A faixa do Galo (por Gustavo Krause)

“Se queres a paz, prepara-te para a guerra”, antiga máxima romana de autoria controversa cujo significado central é manter um equilíbrio de forças bélicas como forma de dissuadir conflitos entre potências nucleares.

Pois bem, aqui no Recife, um pequeno território espremido entre oceano e rio, entrecortado pelas pontes, povoado por avenidas, becos e vielas, reescreveu radicalmente, o postulado, faz 47 anos: “Se queres a paz, prepara-te para paz”.

Em 1978, os clarins anunciaram a madrugada e o chamamento solene para a fanfarra do entrudo no sábado de Zé Pereira. O folião que “espera um ano e se mete na brincadeira” (Salve Luiz Bandeira!) é o grande personagem; a estética musical harmoniza o rufar dos tambores, a cadência binária do surdo, os acordes dos metais; a marcação das tubas, clarinetas e saxofones respondem ao diálogo dos metais (Viva Leonardo Silva!).

Assim, surge um ritmo mágico – o Frevo – que nasceu da diversidade social e da mistura de gêneros musicais; gerou variações; assimilou instrumentos estilizados e jamais perdeu a força original que “entra na cabeça depois toma o corpo e acaba no pé” (Palmas para Luiz Bandeira!).

Em 12 de dezembro de 2012, a UNESCO declarou o Frevo, expressão artística pernambucana, Patrimônio Cultural Imaterial da Humanidade; os clarins da madrugada tiveram o efeito dos gritos do galo de João Cabral tecendo um toldo que se eleva por si: “luz balão”.

Foi grito de Enéas Freire que deu vida ao Galo. “O toldo” é a multidão que serpenteia as ruas ocupadas pelo grande personagem, o folião, que se entrega com intensidade à Faixa do Galo, espaço da brincadeira, bebedeira, alegria, irreverência, confraternização, afetos, porém, com o leve sentimento nostálgico: pra tudo se acabar na quarta-feira.

O bloco comprova que cenas desumanas de conflitos não ocorrem quando as pessoas que querem paz, se preparam para paz. Nas minhas incontáveis presenças no Galo Da Madrugada, acompanhando o desfile atrás dos trios elétricos, jamais presenciei cenas de hostilidade e de conflitos que pudessem comprometer o ambiente descontraído, alegre e liberto. Até os pierrôs não vertem lágrimas diante da colombina namoradeira. Logo encontram outra colombina disposta à aventura do amor de carnaval: uma “Serpentina Partida” (Abraço,  Maximiano Campos e Arthur Lima Cavalcanti!) .

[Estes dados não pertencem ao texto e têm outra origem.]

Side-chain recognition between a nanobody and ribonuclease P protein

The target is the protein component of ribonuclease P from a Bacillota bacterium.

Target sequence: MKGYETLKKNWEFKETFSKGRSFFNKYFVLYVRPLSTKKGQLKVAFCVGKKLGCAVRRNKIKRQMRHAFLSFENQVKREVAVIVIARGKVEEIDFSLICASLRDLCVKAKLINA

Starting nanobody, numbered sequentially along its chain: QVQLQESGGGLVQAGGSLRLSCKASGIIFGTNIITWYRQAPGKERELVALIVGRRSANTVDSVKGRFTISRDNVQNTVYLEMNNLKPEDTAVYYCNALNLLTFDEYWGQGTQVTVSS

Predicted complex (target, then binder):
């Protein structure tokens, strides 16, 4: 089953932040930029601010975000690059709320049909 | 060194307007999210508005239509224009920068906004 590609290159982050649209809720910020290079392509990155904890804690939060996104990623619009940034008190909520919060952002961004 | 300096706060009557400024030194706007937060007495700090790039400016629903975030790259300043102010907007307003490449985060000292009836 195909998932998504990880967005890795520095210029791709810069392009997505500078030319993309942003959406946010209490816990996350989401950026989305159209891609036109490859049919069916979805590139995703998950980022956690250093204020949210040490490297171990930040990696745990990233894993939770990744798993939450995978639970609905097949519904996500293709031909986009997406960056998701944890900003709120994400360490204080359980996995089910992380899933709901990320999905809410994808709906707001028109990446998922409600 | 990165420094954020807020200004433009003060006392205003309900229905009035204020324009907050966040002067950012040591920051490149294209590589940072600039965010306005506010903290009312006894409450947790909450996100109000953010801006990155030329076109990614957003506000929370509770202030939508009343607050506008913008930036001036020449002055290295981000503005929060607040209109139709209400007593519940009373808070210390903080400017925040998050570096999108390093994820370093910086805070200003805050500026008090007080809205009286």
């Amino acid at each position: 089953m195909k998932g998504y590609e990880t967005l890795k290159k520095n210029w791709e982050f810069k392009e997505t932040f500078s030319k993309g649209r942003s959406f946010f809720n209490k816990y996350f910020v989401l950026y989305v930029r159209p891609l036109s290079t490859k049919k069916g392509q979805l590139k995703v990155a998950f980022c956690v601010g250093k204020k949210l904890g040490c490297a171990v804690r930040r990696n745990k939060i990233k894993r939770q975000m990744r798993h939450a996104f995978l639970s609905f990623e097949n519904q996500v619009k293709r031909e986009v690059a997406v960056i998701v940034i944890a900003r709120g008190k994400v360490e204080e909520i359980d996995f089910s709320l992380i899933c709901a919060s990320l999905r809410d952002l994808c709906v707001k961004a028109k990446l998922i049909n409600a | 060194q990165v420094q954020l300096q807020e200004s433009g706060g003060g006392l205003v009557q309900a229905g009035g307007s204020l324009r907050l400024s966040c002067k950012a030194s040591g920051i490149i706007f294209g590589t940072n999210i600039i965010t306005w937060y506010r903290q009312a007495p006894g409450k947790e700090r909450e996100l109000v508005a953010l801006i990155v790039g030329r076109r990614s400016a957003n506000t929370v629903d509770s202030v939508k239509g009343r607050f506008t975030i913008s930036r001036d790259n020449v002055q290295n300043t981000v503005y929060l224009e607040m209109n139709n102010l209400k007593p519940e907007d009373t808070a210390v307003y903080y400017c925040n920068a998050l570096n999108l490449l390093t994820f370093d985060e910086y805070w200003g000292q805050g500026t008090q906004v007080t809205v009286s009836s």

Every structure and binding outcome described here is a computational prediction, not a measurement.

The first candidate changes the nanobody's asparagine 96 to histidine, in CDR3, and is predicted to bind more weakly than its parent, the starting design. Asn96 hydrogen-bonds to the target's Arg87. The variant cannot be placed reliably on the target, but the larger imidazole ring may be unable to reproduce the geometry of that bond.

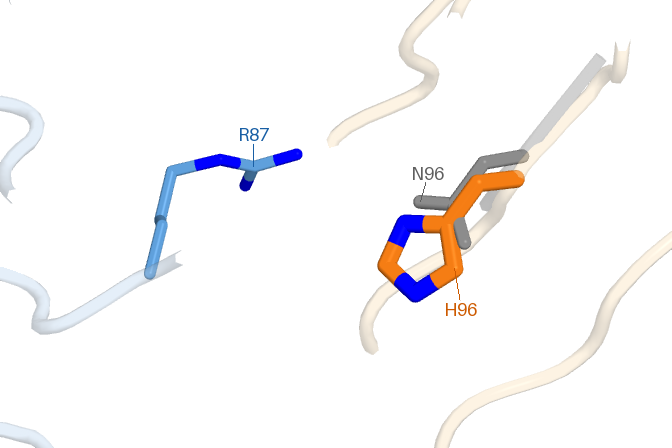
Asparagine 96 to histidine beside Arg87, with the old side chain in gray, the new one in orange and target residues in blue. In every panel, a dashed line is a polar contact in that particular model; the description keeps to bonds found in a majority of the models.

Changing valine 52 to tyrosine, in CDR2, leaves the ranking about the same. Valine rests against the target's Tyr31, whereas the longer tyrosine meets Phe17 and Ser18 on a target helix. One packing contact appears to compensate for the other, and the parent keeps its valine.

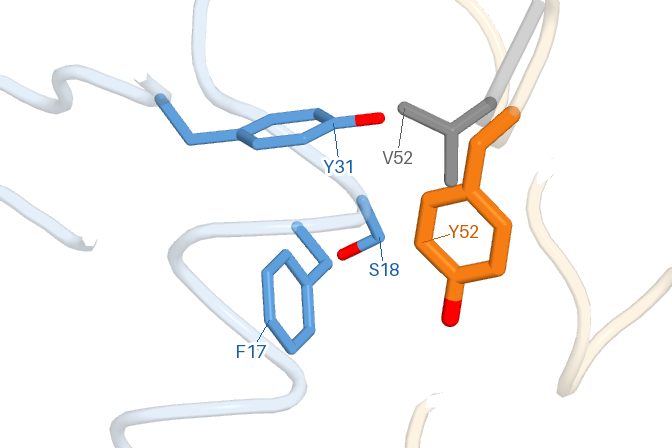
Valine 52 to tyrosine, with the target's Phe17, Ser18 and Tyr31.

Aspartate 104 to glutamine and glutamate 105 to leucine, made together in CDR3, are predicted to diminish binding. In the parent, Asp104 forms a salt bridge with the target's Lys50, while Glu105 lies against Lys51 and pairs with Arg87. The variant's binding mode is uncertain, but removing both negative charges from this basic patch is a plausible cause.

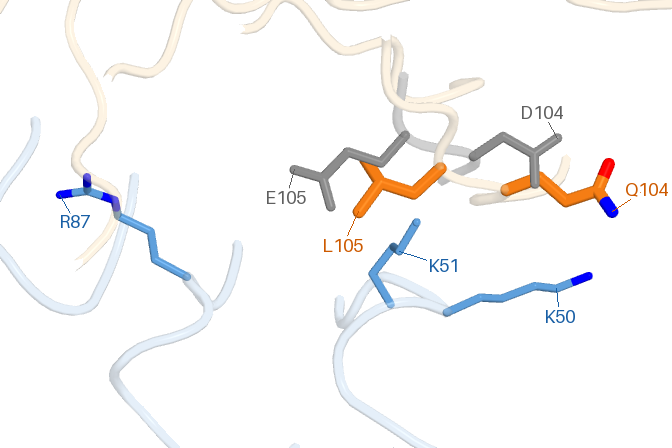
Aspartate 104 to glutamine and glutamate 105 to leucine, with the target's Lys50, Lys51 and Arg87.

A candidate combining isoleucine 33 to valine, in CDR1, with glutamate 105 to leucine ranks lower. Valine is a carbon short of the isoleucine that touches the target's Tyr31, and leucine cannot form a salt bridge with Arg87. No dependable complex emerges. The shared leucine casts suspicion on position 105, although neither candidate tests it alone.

Na Faixa do Galo, a paz é possível porque os foliões se preparam para ela. Quem não vive o carnaval, não imagina o sabor de um abraço encharcado com “chuva, suor e cerveja”, muito menos “embolar ladeira abaixo” (Axé, Caetano Veloso!).

Quando se prepara uma paz desejada, a primeira coisa a fazer é “brincar” o carnaval, viver o “ser brincante”, pedaço da infância que não se pode perder, empunhando a “Bandeira branca, amor […] Eu peço paz” (homenagem a Laercio e Max Nunes!) e  cantando a pleno pulmões “O Abre Alas”, a pioneira marcha-rancho, composta por uma mulher admirável, intelectualmente brilhante, abolicionista, alvo de preconceitos e obstáculos de toda ordem. Fez história: Chiquinha Gonzaga.